Extracted data entries:
▽

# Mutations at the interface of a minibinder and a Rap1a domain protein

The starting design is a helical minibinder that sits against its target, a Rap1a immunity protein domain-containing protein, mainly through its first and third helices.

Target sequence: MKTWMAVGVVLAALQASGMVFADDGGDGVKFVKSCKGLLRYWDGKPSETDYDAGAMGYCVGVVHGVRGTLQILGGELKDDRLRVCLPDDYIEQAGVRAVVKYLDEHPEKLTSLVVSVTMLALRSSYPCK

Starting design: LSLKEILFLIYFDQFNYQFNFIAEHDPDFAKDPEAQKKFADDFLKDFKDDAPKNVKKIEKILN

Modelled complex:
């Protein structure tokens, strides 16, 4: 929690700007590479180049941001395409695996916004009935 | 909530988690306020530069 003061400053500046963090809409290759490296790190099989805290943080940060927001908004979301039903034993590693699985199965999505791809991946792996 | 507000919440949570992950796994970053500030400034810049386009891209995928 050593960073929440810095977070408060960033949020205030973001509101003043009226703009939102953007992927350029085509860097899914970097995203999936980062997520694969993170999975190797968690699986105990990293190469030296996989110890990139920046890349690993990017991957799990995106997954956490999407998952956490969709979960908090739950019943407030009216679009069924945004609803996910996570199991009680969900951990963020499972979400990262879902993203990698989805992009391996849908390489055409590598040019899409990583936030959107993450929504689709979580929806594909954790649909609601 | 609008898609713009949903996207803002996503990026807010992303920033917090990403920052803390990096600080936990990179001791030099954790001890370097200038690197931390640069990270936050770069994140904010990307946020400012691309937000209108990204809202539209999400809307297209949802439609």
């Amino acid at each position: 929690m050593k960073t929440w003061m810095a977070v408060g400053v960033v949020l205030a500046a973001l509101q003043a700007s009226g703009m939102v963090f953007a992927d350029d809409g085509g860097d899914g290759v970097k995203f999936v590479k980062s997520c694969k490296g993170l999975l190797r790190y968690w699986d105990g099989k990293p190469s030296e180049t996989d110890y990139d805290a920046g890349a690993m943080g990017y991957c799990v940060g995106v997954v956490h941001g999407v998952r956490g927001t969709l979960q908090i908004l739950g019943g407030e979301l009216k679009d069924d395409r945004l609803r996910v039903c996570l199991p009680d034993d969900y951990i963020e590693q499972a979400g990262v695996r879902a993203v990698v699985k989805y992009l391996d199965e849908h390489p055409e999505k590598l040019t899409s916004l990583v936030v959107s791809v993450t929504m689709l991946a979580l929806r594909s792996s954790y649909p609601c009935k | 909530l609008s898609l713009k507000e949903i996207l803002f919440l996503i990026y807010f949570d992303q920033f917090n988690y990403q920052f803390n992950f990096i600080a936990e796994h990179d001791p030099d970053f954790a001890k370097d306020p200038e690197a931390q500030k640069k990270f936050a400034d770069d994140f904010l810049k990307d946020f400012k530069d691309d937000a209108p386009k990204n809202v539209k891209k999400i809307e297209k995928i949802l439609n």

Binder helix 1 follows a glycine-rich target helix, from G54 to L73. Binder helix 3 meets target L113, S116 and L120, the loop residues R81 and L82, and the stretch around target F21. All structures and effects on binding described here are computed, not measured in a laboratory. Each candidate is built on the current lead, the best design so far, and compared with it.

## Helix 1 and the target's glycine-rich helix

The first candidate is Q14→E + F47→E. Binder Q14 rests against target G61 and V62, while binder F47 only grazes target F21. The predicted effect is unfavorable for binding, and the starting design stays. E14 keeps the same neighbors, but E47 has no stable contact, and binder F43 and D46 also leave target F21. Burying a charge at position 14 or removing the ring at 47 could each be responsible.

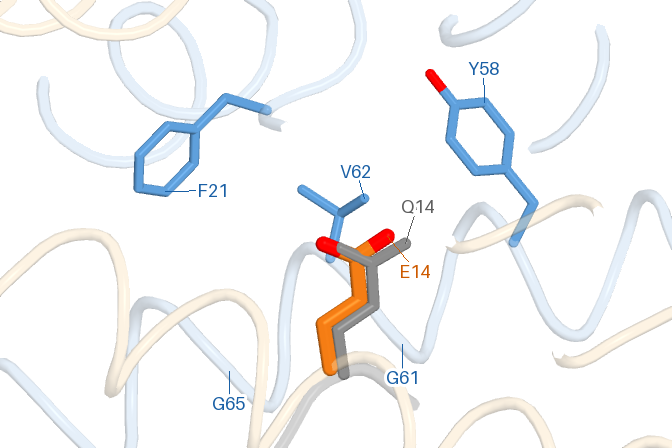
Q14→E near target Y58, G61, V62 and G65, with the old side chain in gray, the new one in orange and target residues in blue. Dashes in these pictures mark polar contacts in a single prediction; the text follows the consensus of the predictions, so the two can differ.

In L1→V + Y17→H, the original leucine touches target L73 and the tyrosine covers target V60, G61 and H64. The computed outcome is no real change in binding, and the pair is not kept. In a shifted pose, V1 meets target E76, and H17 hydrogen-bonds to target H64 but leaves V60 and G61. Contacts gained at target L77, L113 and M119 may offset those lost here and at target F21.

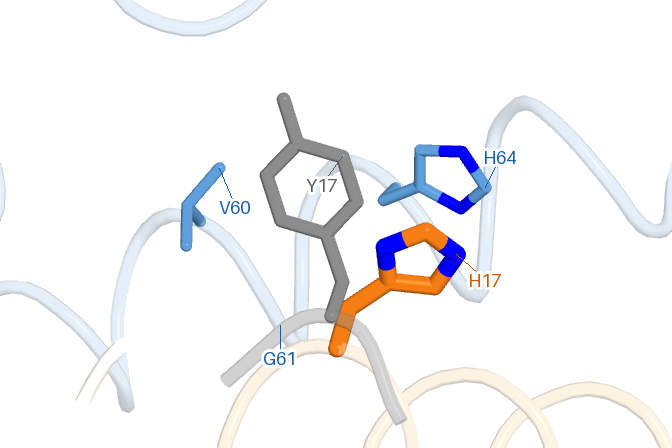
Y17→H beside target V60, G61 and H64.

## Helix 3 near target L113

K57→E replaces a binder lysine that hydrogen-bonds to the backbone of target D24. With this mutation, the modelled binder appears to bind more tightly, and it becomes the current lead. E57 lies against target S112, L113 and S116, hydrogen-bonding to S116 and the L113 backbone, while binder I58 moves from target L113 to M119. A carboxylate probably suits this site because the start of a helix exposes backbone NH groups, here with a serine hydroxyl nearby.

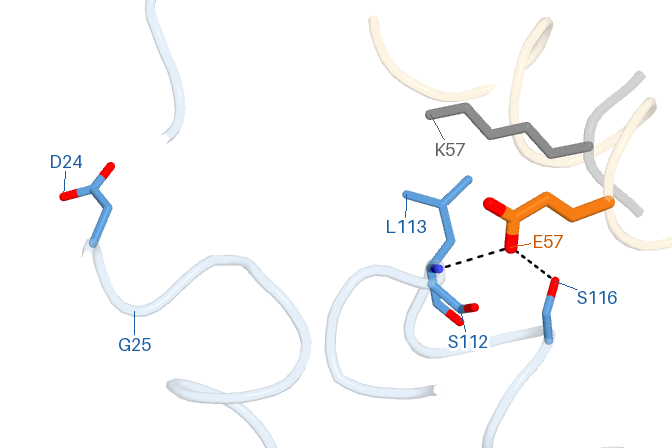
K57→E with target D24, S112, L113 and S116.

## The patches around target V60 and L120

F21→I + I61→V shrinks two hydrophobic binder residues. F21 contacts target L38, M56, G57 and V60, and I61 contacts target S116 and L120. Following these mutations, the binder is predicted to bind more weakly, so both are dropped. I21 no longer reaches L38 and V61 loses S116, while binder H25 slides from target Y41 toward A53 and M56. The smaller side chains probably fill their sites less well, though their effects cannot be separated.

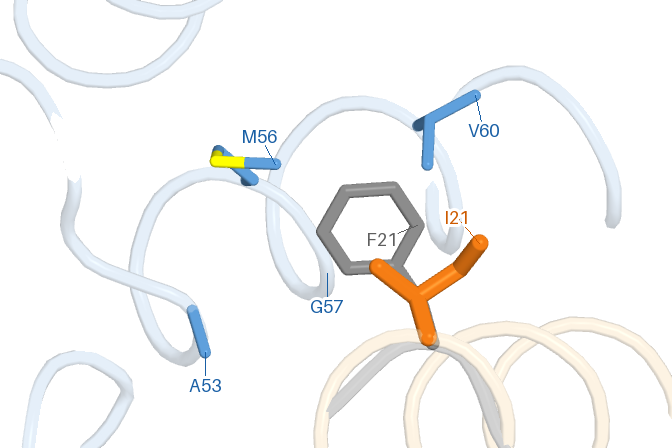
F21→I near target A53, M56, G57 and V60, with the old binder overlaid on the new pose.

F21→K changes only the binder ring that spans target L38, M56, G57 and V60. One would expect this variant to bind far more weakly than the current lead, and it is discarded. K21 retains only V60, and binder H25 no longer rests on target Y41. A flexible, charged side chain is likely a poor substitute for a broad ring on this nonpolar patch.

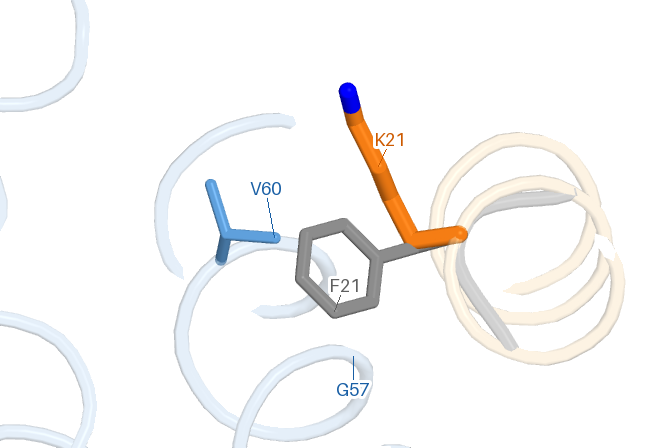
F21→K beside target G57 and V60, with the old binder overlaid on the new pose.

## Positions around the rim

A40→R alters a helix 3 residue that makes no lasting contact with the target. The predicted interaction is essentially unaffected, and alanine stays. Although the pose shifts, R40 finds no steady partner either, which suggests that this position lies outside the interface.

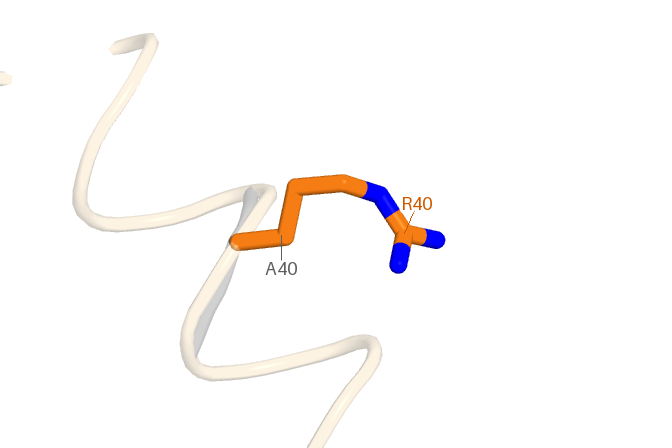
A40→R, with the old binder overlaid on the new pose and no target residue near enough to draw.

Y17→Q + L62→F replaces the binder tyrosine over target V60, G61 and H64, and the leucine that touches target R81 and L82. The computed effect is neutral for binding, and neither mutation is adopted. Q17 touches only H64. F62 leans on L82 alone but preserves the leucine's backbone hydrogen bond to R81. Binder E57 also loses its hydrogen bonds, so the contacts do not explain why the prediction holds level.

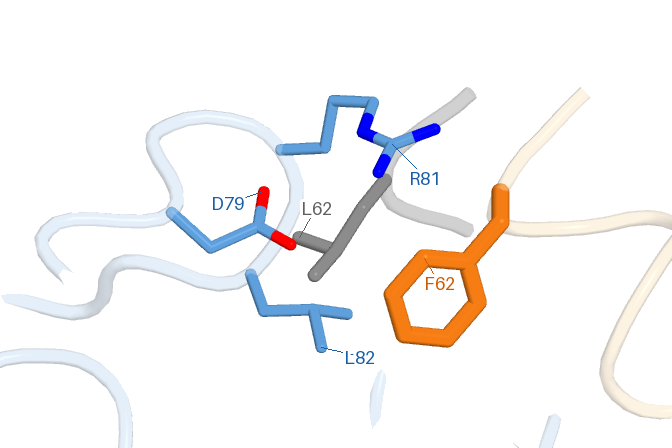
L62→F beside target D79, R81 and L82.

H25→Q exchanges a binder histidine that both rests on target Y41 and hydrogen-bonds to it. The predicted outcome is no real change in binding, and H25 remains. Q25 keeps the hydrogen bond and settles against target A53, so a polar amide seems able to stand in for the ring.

△

Brief »
An exact transcription is needed of the lines from the one with "Binder helix 1" to the one with "## Helix 3 near target L113" above, both ends included, with pictures left out.

Task output »
Binder helix 1 follows a glycine-rich target helix, from G54 to L73. Binder helix 3 meets target L113, S116 and L120, the loop residues R81 and L82, and the stretch around target F21. All structures and effects on binding described here are computed, not measured in a laboratory. Each candidate is built on the current lead, the best design so far, and compared with it.

## Helix 1 and the target's glycine-rich helix

The first candidate is Q14→E + F47→E. Binder Q14 rests against target G61 and V62, while binder F47 only grazes target F21. The predicted effect is unfavorable for binding, and the starting design stays. E14 keeps the same neighbors, but E47 has no stable contact, and binder F43 and D46 also leave target F21. Burying a charge at position 14 or removing the ring at 47 could each be responsible.

Q14→E near target Y58, G61, V62 and G65, with the old side chain in gray, the new one in orange and target residues in blue. Dashes in these pictures mark polar contacts in a single prediction; the text follows the consensus of the predictions, so the two can differ.

In L1→V + Y17→H, the original leucine touches target L73 and the tyrosine covers target V60, G61 and H64. The computed outcome is no real change in binding, and the pair is not kept. In a shifted pose, V1 meets target E76, and H17 hydrogen-bonds to target H64 but leaves V60 and G61. Contacts gained at target L77, L113 and M119 may offset those lost here and at target F21.

Y17→H beside target V60, G61 and H64.

## Helix 3 near target L113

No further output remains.